Rural Tennessee residents might have wondered about all the large “38” signs placed around the countryside, but they were just route-indicators to keep reminding the assembled media that Nissan is trumpeting the potential of the new Altima for hitting 38 mpg. That means the 2.5-liter 4-cylinder, which projects to comprise 90 percent of sales, and which carries an EPA estimate of 38 mpg. Nissan claims that 38 places the Altima above the 35 EPA highway estimate of the base Sonata and Camry, the 34 of the Accord, 31 of the Volkswagen Passat, and even the 37 mpg of the optional and higher-priced special economy models of the Fusion and Malibu.

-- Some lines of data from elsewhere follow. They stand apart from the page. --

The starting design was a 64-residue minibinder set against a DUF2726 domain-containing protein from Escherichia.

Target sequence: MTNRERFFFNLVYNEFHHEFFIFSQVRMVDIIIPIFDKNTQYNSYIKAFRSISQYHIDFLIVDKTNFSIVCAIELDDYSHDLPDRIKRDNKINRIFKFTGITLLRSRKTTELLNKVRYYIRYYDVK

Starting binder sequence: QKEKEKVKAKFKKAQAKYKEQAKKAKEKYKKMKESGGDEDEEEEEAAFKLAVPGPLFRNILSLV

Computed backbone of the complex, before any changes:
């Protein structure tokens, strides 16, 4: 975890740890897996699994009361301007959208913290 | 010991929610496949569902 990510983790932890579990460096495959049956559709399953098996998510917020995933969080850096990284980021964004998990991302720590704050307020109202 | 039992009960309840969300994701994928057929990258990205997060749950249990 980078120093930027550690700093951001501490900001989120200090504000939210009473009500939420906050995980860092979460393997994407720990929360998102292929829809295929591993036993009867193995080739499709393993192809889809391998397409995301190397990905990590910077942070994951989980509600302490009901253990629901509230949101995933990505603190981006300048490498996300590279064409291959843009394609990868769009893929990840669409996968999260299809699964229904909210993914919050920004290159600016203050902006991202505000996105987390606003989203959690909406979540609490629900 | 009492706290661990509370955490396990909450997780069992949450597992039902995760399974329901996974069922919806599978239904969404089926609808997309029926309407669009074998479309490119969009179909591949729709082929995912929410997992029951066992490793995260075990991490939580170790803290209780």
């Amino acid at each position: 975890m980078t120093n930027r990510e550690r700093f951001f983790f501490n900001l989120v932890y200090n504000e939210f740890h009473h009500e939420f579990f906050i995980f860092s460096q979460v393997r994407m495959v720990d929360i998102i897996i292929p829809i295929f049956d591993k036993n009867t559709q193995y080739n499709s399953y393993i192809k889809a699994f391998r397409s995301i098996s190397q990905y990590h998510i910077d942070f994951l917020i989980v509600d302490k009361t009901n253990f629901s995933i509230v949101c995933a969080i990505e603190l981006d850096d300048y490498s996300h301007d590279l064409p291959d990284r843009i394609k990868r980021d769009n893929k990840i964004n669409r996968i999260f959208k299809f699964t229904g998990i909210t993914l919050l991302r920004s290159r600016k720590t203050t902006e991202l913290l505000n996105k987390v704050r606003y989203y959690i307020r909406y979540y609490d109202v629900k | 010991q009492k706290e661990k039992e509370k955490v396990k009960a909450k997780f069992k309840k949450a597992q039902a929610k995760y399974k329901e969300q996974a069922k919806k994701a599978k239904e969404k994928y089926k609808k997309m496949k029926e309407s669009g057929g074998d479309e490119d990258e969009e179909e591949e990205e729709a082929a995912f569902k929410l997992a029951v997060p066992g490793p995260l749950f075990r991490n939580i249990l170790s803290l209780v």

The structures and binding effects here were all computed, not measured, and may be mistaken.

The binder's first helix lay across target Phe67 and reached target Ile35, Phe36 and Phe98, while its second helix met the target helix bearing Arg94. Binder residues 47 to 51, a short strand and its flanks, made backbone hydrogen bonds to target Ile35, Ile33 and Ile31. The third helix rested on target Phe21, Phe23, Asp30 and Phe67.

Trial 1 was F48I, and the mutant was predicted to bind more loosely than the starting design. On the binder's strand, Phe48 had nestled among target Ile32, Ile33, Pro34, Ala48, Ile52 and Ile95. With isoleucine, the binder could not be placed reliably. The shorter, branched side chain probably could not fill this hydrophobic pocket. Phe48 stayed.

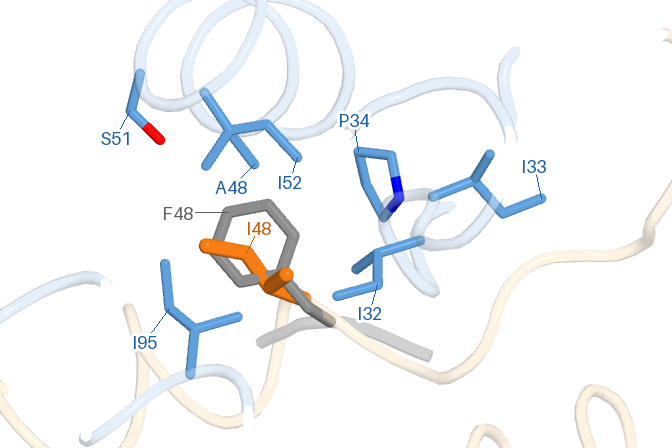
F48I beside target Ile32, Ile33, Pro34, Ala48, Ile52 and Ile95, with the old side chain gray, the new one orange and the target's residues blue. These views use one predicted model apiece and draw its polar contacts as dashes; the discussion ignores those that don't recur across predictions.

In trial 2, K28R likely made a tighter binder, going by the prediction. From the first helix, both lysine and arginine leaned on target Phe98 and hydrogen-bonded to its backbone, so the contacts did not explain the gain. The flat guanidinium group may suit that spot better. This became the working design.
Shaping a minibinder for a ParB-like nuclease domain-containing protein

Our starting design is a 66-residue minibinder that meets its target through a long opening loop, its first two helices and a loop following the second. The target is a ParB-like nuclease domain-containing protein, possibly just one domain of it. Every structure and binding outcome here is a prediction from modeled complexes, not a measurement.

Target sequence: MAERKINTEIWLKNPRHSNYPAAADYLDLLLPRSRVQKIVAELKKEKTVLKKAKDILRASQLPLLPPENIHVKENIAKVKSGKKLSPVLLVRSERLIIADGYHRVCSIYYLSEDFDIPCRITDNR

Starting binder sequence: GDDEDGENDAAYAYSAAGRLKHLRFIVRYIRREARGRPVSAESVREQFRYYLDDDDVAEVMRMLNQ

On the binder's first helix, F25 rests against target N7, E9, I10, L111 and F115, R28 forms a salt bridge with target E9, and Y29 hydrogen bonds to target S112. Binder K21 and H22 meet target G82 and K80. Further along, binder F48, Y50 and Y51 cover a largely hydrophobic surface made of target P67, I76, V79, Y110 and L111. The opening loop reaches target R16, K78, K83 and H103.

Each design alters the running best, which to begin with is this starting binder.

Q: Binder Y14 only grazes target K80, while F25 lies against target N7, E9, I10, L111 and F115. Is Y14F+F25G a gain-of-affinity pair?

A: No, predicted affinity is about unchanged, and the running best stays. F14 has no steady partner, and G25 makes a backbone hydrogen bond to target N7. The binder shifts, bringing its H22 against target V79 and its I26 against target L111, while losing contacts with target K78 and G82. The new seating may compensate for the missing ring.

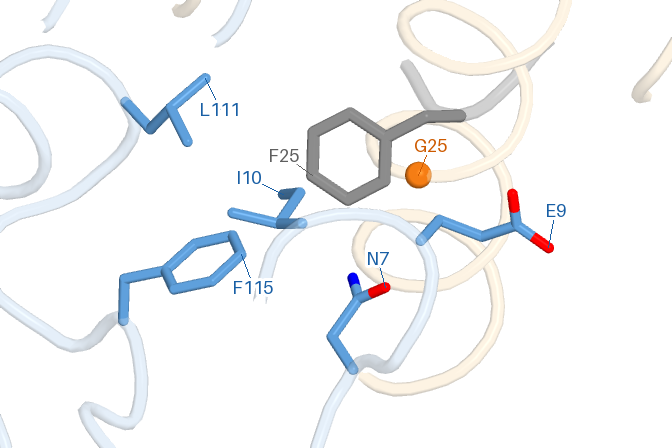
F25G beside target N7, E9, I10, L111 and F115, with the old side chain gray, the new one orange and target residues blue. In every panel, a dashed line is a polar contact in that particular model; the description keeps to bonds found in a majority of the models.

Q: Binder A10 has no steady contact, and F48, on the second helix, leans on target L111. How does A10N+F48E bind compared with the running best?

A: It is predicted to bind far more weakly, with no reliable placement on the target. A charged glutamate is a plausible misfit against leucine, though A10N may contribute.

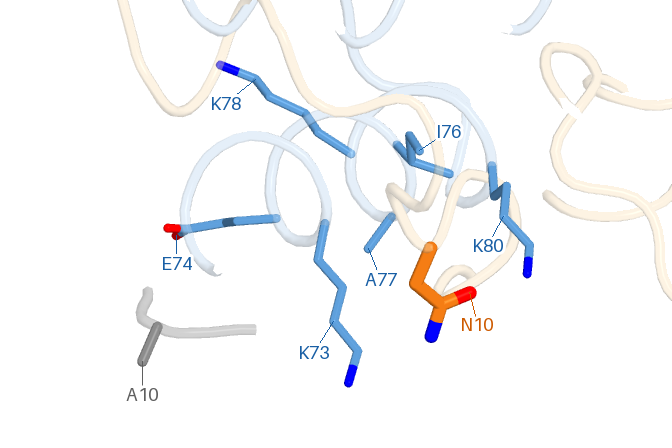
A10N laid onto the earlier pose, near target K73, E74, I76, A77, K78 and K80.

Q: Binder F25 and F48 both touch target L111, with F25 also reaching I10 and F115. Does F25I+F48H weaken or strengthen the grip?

Still, Nissan officials stress, there remains “significant demand” for the V6 power, which offers more power and also what Nissan calls the “luxurious feeling of our V6” compared to competitors downsized 4-cylinders, even those with turbochargers. There is no question about power; the 4 has 182 horsepower at 6,000 RPMs and 180 foot-pounds of torque at 4,000; the V6 270 horsepower at 6,000 RPMs and 258 foot-pounds at 4,400 revs. The 4 shows EPA estimates of 38 highway and 27 city, and the V6 EPA numbers are 22 city/31 highway. Personally, I like to observe mileage on my own real-world driving, and while it was only over a hundred miles on routine highway driving through rural Tennessee, my partner achieved 36.0 mpg, and I got 35.7. with the Altima 4, and in the V6, we got 24.5 on the highway.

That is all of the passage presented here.